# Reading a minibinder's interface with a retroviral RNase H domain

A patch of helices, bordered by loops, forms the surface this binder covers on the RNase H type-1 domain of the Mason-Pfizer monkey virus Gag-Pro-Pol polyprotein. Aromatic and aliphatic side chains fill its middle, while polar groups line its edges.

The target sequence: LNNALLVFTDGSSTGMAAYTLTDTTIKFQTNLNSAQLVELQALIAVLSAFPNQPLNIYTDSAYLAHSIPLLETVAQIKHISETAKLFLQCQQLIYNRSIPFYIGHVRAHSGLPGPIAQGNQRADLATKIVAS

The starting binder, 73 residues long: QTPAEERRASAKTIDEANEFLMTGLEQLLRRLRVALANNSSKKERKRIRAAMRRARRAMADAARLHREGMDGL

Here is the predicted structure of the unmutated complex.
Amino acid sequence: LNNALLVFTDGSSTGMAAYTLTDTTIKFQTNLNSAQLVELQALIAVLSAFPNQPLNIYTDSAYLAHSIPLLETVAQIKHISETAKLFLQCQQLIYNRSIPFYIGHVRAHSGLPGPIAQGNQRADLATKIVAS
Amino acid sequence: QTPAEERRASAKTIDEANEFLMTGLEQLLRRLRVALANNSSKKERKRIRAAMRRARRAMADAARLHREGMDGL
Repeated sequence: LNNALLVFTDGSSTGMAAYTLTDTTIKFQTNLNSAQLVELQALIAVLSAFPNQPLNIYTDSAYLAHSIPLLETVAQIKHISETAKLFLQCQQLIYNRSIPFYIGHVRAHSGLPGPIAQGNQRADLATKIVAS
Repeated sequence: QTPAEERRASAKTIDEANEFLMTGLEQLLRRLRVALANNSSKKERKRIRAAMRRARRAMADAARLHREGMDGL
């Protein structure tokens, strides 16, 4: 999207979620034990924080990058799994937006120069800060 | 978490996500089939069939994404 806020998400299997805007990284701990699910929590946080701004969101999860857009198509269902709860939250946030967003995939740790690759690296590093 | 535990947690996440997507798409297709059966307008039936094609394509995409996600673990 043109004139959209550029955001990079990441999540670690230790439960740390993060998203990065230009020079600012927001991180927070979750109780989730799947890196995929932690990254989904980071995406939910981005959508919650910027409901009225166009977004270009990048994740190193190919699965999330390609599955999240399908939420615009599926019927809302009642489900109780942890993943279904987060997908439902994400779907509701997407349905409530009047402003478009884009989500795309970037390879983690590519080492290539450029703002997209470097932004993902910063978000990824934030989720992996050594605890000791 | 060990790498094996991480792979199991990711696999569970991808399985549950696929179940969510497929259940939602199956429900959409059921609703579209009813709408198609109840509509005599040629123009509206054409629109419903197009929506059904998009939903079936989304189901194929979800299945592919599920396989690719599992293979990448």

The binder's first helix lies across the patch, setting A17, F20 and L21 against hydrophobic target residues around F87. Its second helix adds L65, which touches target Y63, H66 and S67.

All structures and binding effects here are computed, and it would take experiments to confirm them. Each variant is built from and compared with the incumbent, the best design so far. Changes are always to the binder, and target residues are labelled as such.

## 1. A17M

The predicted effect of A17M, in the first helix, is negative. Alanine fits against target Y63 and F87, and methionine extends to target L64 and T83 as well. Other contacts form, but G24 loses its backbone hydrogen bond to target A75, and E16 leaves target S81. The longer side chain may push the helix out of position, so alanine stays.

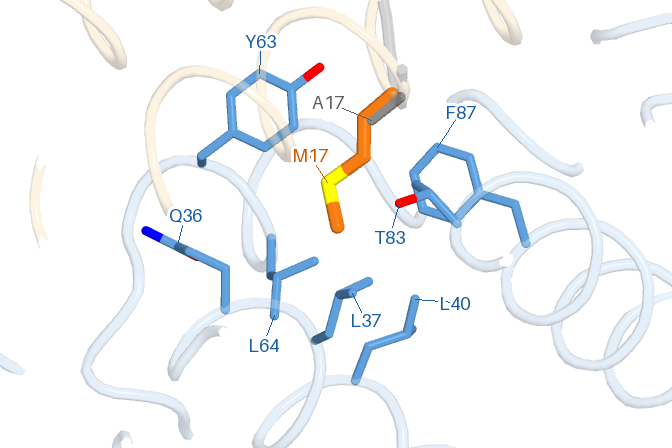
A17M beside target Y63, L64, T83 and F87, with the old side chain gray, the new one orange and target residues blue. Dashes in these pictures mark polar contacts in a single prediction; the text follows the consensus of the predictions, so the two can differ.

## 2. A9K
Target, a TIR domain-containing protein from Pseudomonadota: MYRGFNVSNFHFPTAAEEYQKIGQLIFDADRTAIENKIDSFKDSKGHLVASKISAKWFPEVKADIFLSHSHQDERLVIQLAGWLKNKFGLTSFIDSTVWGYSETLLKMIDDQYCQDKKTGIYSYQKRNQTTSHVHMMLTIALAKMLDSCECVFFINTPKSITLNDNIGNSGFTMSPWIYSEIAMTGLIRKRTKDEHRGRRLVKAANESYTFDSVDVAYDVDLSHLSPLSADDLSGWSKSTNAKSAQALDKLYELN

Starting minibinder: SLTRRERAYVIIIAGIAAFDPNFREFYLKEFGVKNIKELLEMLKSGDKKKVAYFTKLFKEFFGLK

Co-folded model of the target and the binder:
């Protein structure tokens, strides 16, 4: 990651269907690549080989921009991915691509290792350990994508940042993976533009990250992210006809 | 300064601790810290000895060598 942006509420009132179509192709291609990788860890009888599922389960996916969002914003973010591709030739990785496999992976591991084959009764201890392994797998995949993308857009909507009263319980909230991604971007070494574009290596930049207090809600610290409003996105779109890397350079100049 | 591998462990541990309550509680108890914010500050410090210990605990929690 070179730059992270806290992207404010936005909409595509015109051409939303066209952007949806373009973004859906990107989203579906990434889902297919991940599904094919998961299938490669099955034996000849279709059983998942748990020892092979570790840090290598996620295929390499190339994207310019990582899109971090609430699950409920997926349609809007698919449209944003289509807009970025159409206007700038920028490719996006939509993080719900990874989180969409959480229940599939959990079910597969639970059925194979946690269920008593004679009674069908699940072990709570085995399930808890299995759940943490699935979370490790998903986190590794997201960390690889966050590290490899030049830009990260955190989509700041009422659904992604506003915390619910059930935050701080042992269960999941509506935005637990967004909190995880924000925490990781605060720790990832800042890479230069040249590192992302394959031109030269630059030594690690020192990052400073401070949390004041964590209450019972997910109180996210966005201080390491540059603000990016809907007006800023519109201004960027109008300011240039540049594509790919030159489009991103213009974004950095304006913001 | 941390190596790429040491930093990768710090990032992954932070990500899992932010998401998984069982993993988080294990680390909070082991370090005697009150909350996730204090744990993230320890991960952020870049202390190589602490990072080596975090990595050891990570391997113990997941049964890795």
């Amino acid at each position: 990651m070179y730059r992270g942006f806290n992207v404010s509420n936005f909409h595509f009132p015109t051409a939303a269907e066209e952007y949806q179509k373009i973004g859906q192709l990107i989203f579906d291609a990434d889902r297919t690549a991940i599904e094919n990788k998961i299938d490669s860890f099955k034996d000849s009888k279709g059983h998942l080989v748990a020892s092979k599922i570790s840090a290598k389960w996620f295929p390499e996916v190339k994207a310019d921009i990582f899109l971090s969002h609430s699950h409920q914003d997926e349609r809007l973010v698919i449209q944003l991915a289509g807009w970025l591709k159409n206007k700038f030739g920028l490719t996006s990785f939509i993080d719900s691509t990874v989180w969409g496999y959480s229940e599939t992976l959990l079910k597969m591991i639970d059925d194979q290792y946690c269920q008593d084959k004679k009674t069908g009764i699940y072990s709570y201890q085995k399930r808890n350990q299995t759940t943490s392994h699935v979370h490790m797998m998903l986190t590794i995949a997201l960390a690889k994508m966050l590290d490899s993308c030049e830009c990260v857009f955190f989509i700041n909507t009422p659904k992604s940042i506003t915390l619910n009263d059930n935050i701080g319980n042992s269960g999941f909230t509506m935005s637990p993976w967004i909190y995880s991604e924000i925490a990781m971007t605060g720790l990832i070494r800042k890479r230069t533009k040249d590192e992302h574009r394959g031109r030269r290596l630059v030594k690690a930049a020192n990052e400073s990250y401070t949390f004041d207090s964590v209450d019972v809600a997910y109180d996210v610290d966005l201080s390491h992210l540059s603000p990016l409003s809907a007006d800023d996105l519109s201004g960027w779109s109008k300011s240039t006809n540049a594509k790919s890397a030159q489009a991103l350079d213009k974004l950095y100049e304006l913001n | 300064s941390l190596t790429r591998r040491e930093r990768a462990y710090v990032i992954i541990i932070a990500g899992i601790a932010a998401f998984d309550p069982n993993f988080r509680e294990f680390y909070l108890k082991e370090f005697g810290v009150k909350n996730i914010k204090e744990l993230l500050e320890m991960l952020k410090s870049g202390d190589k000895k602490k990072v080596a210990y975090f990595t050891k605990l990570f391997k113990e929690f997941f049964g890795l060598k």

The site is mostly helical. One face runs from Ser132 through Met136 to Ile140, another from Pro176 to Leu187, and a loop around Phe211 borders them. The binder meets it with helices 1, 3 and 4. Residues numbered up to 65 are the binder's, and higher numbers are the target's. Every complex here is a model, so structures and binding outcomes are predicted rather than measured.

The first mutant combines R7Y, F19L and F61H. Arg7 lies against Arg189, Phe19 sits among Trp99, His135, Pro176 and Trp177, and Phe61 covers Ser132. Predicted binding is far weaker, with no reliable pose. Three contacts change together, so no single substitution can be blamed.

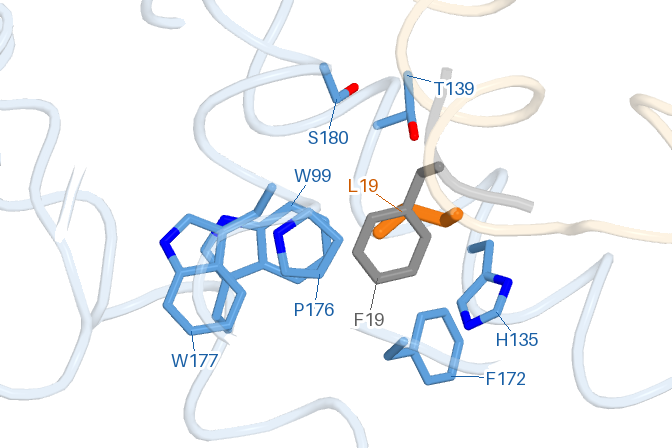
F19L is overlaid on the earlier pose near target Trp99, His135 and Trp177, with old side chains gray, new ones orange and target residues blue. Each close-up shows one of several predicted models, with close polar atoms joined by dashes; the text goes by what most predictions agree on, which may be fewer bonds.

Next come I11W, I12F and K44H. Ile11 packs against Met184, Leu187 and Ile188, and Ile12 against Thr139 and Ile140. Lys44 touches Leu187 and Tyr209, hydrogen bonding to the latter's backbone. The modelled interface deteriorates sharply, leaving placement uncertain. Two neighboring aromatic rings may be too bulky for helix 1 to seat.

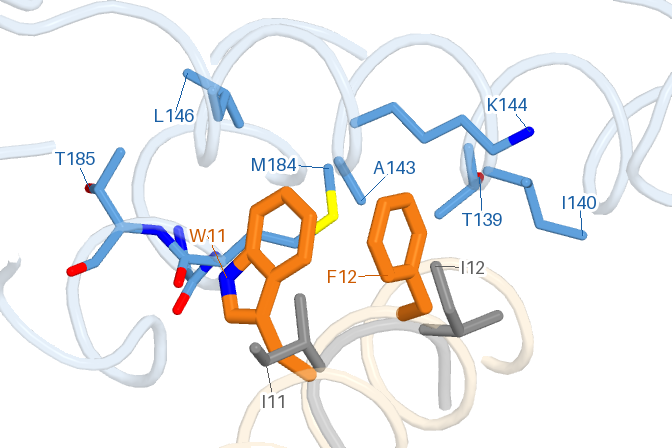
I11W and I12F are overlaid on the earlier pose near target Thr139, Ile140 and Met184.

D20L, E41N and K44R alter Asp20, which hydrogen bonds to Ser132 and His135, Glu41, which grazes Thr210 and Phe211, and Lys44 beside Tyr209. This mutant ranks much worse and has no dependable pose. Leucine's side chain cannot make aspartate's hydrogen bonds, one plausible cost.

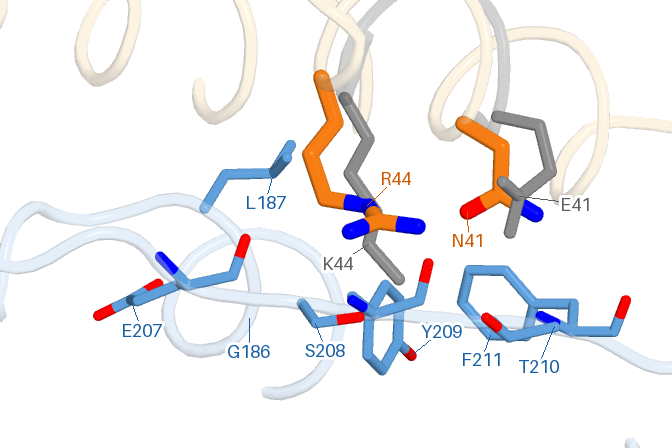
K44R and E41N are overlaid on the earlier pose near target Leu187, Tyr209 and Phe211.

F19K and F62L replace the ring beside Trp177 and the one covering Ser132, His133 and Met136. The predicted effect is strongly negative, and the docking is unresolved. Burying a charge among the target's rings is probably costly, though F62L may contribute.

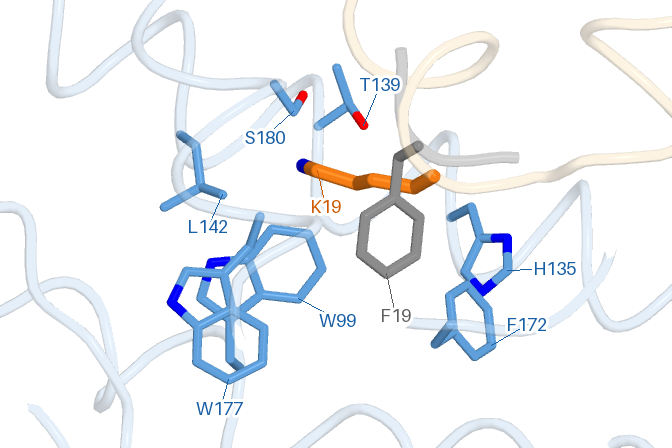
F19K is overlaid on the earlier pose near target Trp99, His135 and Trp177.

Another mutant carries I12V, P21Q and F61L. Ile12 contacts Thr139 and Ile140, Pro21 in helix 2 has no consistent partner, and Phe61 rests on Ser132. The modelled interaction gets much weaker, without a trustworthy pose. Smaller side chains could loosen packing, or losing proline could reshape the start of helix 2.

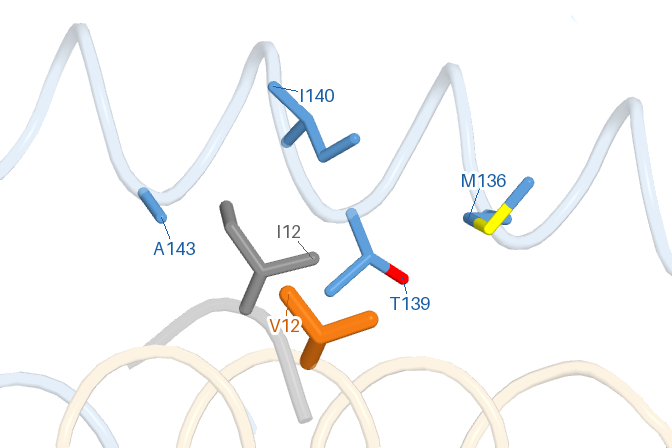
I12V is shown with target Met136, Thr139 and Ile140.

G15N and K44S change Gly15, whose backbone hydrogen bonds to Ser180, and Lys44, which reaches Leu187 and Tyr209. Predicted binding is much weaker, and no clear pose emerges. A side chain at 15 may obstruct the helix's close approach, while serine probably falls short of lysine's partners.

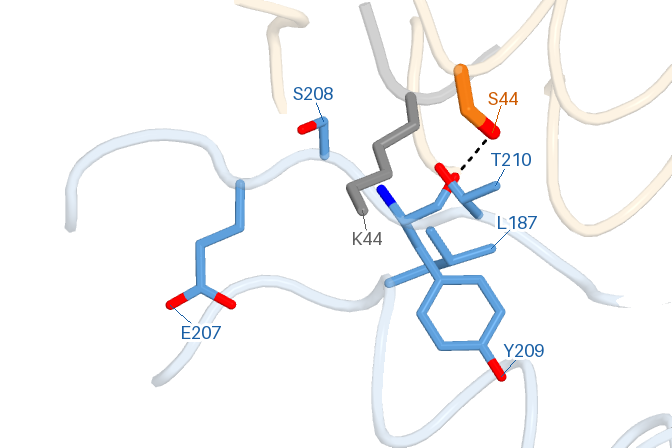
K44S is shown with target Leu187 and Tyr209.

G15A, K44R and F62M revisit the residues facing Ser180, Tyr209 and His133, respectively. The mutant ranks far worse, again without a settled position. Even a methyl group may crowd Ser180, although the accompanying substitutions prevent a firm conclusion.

Exercise objective
When a line in the records holds the string "negative", copy that line.

Result of the exercise
The predicted effect of A17M, in the first helix, is negative. Alanine fits against target Y63 and F87, and methionine extends to target L64 and T83 as well. Other contacts form, but G24 loses its backbone hydrogen bond to target A75, and E16 leaves target S81. The longer side chain may push the helix out of position, so alanine stays.
F19K and F62L replace the ring beside Trp177 and the one covering Ser132, His133 and Met136. The predicted effect is strongly negative, and the docking is unresolved. Burying a charge among the target's rings is probably costly, though F62L may contribute.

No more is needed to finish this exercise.